Task details :: Locate every line in the records below that contains the word "from", and copy each one.
◇ ◇ ◇
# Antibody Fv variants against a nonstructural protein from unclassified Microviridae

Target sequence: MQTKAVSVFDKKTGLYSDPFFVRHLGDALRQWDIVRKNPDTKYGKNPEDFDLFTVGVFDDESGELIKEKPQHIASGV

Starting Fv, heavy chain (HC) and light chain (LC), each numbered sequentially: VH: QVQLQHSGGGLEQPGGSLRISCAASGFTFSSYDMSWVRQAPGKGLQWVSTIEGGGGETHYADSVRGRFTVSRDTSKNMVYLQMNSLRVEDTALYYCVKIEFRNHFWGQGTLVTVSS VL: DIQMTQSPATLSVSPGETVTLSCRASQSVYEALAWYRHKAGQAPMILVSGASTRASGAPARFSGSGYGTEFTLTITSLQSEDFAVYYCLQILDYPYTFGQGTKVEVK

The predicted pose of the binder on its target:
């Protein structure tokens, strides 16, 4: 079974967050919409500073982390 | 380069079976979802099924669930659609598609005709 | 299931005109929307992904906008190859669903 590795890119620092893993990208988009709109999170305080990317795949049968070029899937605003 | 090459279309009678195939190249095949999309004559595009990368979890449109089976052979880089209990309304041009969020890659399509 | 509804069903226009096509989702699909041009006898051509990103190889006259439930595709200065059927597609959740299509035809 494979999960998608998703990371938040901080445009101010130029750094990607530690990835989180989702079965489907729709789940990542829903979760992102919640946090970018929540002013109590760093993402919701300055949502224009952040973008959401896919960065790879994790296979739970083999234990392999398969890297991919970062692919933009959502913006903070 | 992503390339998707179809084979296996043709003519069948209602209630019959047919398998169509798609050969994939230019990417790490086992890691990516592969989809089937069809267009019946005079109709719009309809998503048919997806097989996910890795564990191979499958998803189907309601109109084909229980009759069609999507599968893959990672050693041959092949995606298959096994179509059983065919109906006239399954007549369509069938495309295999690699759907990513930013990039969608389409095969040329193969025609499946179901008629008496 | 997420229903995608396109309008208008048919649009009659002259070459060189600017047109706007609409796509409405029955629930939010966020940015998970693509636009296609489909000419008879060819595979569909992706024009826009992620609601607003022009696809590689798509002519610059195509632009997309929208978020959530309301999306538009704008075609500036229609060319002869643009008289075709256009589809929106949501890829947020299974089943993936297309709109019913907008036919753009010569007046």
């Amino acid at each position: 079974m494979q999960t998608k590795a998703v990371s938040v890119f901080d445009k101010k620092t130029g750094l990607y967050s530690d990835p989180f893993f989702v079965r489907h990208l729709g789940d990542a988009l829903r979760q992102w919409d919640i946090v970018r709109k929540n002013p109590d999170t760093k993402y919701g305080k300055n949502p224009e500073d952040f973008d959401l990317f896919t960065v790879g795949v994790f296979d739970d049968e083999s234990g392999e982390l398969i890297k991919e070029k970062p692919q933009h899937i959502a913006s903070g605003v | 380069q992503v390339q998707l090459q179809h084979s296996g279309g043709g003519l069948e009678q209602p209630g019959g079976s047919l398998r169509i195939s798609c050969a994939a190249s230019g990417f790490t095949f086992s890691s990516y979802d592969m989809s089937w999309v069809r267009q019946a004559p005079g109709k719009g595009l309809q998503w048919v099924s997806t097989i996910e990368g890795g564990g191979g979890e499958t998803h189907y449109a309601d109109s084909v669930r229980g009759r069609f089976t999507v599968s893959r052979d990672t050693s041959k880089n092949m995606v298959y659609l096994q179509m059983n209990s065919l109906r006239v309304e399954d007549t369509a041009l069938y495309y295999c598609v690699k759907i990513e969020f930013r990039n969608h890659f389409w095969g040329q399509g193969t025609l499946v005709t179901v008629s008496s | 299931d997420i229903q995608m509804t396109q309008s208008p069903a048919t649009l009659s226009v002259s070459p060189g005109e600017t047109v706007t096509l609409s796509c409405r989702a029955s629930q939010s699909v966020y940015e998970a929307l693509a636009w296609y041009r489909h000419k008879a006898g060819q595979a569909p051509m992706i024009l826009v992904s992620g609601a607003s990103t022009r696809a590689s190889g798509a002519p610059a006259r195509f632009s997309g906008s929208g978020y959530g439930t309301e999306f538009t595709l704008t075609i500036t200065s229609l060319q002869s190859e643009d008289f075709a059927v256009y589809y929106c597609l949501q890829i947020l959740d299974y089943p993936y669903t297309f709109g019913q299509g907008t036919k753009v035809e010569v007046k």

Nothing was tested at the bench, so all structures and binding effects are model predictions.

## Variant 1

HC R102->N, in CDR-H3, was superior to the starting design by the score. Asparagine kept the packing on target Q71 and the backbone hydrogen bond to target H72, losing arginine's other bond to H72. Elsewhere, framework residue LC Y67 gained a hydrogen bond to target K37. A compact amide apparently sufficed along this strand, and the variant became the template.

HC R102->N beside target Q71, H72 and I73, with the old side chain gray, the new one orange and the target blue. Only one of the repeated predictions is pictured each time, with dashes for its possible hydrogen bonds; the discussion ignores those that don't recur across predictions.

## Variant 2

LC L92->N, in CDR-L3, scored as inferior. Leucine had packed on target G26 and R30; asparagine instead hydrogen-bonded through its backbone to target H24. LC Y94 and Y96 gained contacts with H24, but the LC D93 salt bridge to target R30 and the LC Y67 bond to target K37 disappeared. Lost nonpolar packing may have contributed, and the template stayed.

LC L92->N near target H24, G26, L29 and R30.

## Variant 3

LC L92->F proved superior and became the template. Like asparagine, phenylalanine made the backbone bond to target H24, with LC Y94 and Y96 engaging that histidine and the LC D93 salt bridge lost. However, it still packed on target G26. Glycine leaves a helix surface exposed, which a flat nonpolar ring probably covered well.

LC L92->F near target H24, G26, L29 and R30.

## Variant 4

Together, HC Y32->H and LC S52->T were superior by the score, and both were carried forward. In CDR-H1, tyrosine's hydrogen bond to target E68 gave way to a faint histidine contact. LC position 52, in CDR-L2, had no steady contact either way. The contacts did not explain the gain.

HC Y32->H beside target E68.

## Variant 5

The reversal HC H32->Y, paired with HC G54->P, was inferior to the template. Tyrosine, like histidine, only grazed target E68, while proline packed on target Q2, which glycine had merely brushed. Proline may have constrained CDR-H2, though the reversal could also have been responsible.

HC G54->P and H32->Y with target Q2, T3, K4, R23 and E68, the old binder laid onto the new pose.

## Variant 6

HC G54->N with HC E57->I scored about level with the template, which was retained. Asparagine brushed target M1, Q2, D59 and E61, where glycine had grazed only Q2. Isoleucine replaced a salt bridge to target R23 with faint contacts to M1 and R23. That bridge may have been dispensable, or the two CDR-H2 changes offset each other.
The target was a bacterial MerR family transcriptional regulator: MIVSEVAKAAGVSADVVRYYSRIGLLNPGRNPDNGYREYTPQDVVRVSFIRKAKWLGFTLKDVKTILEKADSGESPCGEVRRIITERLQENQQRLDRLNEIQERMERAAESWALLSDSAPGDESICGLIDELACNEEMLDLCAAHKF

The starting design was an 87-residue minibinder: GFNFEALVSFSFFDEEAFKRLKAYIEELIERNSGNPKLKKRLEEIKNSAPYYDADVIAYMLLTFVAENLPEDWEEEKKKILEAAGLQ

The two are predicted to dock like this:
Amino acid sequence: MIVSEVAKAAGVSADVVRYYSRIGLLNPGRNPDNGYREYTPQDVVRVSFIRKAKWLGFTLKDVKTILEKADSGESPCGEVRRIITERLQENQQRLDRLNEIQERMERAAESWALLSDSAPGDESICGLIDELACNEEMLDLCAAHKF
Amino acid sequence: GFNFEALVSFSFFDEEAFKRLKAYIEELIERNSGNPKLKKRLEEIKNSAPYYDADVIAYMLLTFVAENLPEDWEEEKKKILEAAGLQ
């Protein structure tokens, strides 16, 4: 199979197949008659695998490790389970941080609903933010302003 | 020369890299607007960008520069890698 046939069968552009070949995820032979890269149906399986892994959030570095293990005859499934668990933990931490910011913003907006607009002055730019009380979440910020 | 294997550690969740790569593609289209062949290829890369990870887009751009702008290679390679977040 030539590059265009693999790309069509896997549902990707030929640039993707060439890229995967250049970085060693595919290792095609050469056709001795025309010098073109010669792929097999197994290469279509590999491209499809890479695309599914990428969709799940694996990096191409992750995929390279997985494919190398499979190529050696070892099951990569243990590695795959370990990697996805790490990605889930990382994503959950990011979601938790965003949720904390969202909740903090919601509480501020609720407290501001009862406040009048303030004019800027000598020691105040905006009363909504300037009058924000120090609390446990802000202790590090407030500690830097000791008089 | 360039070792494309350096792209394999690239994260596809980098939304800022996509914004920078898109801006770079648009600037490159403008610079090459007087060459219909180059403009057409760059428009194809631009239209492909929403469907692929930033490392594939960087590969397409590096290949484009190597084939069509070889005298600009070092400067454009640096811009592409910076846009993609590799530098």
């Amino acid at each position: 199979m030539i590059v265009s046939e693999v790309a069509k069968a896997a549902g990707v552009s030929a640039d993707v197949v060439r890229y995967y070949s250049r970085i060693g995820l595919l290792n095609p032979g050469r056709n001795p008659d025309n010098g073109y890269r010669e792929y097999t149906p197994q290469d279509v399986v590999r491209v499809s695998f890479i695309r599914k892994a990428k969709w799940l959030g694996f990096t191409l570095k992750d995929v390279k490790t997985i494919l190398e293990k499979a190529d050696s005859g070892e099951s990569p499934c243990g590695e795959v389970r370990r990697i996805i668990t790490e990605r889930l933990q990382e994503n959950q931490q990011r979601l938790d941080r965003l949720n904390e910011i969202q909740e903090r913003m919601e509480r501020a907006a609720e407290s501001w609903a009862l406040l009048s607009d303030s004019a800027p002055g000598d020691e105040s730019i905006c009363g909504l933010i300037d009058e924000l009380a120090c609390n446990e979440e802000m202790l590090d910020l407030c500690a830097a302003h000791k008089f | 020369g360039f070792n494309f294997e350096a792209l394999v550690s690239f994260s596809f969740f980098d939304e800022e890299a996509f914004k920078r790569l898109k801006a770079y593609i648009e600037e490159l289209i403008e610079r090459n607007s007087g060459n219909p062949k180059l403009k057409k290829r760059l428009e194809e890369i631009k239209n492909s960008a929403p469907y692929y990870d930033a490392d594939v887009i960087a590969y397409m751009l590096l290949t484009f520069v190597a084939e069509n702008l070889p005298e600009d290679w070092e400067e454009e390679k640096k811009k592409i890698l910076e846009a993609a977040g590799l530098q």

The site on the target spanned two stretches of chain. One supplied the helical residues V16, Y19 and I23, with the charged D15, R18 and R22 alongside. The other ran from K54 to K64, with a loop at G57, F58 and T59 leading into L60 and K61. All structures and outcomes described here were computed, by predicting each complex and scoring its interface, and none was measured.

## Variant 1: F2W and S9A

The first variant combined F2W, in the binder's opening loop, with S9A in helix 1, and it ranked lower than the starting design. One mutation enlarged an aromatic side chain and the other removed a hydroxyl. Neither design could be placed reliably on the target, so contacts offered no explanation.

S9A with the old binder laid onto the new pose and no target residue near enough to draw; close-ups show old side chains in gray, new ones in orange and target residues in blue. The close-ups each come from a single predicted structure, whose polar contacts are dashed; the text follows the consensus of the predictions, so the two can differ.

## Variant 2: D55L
◇ ◇ ◇
Output ::
# Antibody Fv variants against a nonstructural protein from unclassified Microviridae
The site on the target spanned two stretches of chain. One supplied the helical residues V16, Y19 and I23, with the charged D15, R18 and R22 alongside. The other ran from K54 to K64, with a loop at G57, F58 and T59 leading into L60 and K61. All structures and outcomes described here were computed, by predicting each complex and scoring its interface, and none was measured.
S9A with the old binder laid onto the new pose and no target residue near enough to draw; close-ups show old side chains in gray, new ones in orange and target residues in blue. The close-ups each come from a single predicted structure, whose polar contacts are dashed; the text follows the consensus of the predictions, so the two can differ.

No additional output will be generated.